Ma seconde complication vient de l’interview d’E. Macron au journal L’Humanité dans laquelle « il veut convaincre qu’il ne mène pas une politique d’extrême-droite », titre Le Monde qui n’est donc pas un journal jaloux.
J’ai lu des extraits. Il fait entrer Michel et Mélinée Manouchian au Panthéon et une plaque portant les noms des membres du groupe de FTP-MOI fusillés au Mont Valérien par les nazis y sera scellée. Tous, sauf Olga Bancic. Elle, a été torturée à coups de nerfs de bœuf puis emmenée à Stuttgart pour y être guillotinée le 10 mai 1944… Le comportement nazi plonge dans un effarement sans fond.
Difficile de continuer après ça. Et puis, l’émission, hier soir, à la télévision, sur la Rafle du Vel d’Hiv, et celle, moins connue de 1941, que raconte Anne Sinclair dont le grand-père fut arrêté, chez lui, un matin, à l’aube parce qu’il était juif… Tous ces Français, politiques, hauts fonctionnaires, policiers, tous bien de souche, qui organisent méthodiquement les arrestations d’hommes, de femmes et d’enfants pour qu’ils soient assassinés par les nazis… L’une des survivantes raconte que son père lui disait « En France, le pays des droits de l’homme, de Voltaire, de Rousseau, de Diderot, nous ne risquons rien… »
Je fais une pause avec Bach.
(…)
Dur, même avec Bach.
Voici ma contribution envoyée au Monde.

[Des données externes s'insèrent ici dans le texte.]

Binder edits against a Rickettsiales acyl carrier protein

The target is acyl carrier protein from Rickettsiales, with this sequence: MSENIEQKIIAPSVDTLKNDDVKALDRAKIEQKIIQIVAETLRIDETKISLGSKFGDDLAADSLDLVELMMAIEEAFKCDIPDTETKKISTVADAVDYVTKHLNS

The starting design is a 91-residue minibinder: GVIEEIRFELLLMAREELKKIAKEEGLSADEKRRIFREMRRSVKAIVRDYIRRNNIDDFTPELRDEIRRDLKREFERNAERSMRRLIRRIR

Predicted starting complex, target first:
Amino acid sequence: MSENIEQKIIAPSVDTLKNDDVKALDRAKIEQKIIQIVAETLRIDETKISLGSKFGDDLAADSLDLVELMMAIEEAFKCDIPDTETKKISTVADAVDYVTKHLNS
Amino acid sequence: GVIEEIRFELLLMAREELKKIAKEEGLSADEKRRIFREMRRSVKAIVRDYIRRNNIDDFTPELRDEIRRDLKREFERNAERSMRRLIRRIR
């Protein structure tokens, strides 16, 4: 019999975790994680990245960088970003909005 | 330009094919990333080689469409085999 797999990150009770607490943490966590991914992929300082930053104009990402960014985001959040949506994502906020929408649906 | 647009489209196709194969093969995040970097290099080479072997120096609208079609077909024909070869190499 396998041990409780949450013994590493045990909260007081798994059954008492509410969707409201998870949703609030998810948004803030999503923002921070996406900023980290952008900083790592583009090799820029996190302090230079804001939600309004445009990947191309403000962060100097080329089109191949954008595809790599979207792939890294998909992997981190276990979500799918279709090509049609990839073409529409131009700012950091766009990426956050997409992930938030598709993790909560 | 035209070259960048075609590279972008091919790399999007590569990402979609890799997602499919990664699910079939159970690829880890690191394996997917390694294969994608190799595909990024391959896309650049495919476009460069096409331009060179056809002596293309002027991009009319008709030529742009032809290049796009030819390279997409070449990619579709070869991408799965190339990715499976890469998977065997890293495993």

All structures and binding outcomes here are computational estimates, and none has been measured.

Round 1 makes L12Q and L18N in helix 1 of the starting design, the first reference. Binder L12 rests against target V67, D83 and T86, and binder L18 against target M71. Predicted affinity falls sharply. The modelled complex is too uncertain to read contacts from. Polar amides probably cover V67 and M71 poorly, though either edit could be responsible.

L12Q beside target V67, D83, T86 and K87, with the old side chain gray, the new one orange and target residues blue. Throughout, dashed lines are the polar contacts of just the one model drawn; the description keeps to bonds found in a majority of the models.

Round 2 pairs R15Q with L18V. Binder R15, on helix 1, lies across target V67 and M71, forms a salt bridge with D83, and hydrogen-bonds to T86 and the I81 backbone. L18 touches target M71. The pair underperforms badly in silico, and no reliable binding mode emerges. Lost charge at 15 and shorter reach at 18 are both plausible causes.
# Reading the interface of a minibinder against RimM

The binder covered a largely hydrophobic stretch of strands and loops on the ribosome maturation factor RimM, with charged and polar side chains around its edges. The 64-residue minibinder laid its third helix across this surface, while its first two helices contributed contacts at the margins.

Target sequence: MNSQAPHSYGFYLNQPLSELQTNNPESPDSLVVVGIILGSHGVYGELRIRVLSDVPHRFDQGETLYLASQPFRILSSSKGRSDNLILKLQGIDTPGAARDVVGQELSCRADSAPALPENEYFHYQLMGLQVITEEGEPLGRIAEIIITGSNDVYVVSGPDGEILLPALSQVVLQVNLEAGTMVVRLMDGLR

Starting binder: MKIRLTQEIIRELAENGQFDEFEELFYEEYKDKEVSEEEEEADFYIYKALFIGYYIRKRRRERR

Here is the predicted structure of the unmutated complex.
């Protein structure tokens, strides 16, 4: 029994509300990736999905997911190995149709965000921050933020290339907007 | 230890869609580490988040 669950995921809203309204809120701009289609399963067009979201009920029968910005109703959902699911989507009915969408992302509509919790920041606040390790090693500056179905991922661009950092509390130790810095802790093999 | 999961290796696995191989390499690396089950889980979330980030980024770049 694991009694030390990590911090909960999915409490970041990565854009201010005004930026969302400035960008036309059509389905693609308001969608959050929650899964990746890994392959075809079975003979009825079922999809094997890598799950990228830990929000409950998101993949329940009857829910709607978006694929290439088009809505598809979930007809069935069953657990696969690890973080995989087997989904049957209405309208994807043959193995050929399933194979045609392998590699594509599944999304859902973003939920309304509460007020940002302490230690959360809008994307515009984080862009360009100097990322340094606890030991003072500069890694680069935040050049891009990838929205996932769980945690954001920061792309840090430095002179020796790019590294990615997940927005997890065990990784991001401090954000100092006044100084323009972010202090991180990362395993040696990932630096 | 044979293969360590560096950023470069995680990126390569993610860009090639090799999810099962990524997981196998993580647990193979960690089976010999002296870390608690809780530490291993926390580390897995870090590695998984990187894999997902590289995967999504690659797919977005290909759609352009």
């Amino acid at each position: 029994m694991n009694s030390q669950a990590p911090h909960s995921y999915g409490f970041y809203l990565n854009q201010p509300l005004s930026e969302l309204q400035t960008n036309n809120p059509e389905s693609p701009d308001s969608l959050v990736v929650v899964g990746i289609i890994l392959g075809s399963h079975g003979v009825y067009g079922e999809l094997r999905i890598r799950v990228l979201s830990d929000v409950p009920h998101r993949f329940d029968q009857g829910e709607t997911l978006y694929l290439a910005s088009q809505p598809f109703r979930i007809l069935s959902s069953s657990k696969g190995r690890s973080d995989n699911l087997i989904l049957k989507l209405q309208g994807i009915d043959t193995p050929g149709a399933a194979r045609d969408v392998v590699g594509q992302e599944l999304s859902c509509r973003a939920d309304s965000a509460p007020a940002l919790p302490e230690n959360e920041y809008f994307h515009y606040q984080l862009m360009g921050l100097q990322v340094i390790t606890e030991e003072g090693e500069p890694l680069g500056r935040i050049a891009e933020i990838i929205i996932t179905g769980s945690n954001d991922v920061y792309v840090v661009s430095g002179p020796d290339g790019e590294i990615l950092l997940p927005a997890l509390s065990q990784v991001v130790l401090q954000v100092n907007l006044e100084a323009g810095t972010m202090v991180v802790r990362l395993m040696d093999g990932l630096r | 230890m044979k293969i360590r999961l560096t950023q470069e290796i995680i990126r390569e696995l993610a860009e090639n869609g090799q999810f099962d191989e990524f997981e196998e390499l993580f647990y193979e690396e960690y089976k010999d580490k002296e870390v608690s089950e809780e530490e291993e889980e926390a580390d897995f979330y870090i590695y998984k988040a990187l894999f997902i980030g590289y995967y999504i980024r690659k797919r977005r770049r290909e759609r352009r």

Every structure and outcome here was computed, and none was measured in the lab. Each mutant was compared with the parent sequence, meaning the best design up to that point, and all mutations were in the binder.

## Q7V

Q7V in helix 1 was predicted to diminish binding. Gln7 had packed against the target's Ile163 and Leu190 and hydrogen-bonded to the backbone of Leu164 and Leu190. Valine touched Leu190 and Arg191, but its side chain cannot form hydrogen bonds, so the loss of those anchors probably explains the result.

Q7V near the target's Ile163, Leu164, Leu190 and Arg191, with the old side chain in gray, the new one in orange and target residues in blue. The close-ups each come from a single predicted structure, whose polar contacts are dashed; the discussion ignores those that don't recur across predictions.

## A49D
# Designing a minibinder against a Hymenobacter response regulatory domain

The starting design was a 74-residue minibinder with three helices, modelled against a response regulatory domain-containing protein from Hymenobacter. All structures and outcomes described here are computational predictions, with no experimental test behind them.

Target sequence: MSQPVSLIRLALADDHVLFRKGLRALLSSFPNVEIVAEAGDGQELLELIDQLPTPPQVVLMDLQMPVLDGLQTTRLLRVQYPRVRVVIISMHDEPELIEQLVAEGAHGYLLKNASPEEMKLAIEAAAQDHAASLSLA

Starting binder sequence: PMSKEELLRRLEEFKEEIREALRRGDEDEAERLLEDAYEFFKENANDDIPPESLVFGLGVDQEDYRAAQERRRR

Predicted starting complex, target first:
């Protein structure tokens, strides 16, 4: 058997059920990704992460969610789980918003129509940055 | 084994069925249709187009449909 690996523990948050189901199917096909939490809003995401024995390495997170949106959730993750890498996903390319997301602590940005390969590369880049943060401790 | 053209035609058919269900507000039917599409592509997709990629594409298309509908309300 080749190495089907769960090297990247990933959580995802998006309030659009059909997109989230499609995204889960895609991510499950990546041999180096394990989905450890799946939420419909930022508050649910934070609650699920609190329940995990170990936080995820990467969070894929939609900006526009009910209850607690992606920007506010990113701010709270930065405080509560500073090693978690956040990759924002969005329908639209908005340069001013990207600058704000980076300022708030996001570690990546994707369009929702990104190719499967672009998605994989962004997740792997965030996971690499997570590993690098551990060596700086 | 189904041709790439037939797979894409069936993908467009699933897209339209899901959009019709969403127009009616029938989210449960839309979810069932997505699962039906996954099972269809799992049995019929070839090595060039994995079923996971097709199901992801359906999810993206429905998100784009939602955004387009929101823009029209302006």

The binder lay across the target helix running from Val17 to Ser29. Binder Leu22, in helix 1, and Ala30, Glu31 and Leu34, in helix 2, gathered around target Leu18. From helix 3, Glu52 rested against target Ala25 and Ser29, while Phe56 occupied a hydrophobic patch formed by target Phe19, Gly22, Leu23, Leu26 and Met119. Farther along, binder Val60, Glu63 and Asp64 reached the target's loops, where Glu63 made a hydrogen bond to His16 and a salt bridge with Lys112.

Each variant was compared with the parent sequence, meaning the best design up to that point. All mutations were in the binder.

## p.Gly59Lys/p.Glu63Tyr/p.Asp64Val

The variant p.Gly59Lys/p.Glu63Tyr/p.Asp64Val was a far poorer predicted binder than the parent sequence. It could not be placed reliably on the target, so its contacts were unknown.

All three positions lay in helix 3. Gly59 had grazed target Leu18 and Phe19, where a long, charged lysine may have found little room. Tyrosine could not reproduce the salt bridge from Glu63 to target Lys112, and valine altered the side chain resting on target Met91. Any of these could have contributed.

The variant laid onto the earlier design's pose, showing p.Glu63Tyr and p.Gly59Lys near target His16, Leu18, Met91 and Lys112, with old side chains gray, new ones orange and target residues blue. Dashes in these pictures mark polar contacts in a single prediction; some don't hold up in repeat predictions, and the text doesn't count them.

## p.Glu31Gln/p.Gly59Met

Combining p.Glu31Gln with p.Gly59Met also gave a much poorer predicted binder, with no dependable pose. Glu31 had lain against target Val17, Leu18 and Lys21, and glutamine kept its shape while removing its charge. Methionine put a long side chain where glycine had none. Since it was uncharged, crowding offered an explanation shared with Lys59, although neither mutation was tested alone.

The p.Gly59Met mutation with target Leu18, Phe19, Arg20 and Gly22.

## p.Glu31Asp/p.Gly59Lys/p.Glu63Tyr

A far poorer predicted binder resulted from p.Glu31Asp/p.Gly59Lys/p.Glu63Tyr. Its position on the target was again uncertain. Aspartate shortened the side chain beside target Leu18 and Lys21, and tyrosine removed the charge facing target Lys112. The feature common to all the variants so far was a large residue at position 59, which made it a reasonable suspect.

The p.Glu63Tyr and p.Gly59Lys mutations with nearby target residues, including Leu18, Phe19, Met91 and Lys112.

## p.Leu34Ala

Elle ne surprendra pas ceux qui lisent le blog.
« S’il ne se réclame pas de l’idéologie de l’extrême-droite, le discours politique d’E. Macron – immigration (droit du sol, discriminations), laïcité (école privée, messe à Marseille, Hanoukka à l’Elysée), questions sociales (retraites, chômage) – conduit à élargir son audience en ce sens qu’il est celui du capitalisme (réussite « start up », traverser la route, ruissellement) et qu’il ignore la problématique du « commun ». Le développement du FN/RN commence à la fin des années 80 quand, avec l’implosion soviétique (le fiasco est le signe d’une définition inadéquate de ce « commun »), disparaît l’hypothèse d’une alternative au capitalisme (le système apparaît « nu ») ce qui génère un désarroi planétaire corrélé du fantasme du salut par le repli identitaire et l’immigré bouc-émissaire. Le seul discours de gauche possible, absent pour le moment, est celui d’une redéfinition du « commun objectif » de l’humanité à partir de la critique de l’équation capitaliste « être = avoir + ».
Il y a quelques années, E. Macron avait donné une interview au magazine d’extrême-droite Valeurs actuelles. Je ne me souviens pas si son intention était de convaincre qu’il ne menait pas une politique d’extrême-gauche.